Novelty: A novel observation in this paper is the increase of SARS-CoV-2 antibody titers,serum neutralisation capacity and CXC3R+ Tfh frequencies in severe compared to non-severe patients. 

Standing in the field: Most findings are previously published, including the presence of SARS-CoV-2-specific circulating Tfh cells 

Appropriate statistics: Accurate and appropriate statistics 

Viral model used: SARS-CoV-2, SARS-CoV, MERS-CoV antigens and pseudoviruses 

Translatability: If individuals recovered from severe SARS-CoV-2 infection have higher antibody titers and neutralisation capacity, serum from such patients could potentially be prioritized for the treatment with convalescent plasma 

Main limitations: 

  • There was no uninfected control group to compare base-line levels of SARS-CoV-2, MERS-CoV and SARS-CoV-specific antibodies in these assays. 

  • The MERS-CoV and SARS-CoV antibody titer analysis may not show direct antibody cross-reactivity, and baseline levels are missing (uninfected controls). 

  • They do not cite or describe what pseudovirus(es) they use for the neutralisation assay, the legend for Extended Data Figure 2 c-e, describing the neutralisation results for the three viruses is not clear. 

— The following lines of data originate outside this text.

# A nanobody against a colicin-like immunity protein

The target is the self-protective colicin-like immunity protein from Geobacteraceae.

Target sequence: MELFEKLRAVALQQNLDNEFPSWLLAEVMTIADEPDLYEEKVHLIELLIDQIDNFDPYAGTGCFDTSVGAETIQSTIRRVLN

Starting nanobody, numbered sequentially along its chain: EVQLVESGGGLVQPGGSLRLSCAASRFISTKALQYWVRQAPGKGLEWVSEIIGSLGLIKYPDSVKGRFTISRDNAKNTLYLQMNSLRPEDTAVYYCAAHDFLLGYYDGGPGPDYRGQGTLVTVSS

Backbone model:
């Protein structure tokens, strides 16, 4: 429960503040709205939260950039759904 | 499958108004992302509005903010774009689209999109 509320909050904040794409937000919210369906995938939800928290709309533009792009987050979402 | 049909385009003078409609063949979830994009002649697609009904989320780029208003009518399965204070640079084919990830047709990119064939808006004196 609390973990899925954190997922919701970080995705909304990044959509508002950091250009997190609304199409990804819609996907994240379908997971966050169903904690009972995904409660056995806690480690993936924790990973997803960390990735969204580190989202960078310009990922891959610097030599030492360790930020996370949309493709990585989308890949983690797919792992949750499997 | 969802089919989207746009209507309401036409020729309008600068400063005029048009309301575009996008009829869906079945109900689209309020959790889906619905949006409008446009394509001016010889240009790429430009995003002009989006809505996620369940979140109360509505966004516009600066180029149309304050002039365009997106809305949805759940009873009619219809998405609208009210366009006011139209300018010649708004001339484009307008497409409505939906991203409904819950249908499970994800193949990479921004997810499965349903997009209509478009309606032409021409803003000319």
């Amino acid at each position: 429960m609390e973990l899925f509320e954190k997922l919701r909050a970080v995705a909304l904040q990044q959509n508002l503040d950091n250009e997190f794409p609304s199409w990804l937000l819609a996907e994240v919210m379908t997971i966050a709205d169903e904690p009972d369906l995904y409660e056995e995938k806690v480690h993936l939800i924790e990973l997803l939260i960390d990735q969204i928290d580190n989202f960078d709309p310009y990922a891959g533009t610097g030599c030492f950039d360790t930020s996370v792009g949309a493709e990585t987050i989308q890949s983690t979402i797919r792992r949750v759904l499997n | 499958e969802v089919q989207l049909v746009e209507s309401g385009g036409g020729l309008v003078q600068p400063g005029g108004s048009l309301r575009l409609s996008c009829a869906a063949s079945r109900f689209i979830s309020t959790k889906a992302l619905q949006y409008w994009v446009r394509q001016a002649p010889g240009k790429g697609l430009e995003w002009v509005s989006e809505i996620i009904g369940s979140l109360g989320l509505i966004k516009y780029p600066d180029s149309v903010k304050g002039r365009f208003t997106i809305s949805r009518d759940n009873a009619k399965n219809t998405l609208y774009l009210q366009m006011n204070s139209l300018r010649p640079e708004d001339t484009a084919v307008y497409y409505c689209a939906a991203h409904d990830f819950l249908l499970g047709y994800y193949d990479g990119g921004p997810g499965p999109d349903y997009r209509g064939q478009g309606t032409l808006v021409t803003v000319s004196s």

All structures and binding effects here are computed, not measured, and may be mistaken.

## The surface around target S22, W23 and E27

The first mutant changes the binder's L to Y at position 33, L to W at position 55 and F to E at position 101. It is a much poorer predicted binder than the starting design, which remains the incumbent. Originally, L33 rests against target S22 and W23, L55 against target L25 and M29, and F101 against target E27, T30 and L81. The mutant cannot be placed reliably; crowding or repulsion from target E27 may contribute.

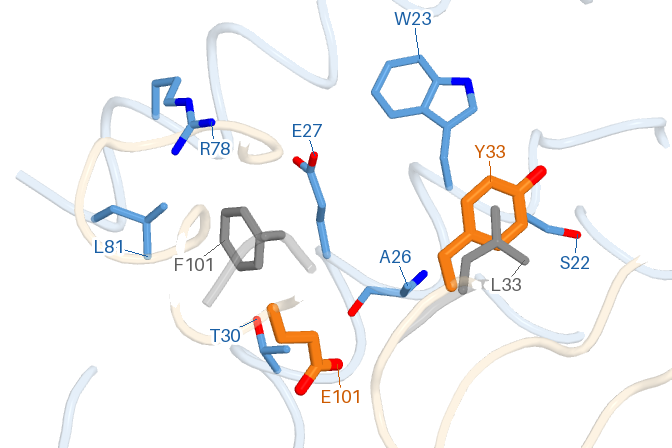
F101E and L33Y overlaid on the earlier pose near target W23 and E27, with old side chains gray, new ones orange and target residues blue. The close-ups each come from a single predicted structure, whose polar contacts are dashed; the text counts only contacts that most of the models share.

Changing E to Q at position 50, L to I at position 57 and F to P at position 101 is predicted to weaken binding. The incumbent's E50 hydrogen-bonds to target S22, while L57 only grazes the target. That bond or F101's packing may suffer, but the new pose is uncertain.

  • More severe patients included in the study would help to make findings more robust 

  • Authors suggest that CXC3R+ Tfh cells are essential for producing nAbsWhile they showpositive correlation between neutralisation activity and CXC3R+ Tfh frequencies, which supports similar observations published previously on HCV-infected patients, more functional studies are needed to establish the causal link between neutralisation activity and circulating Tfh.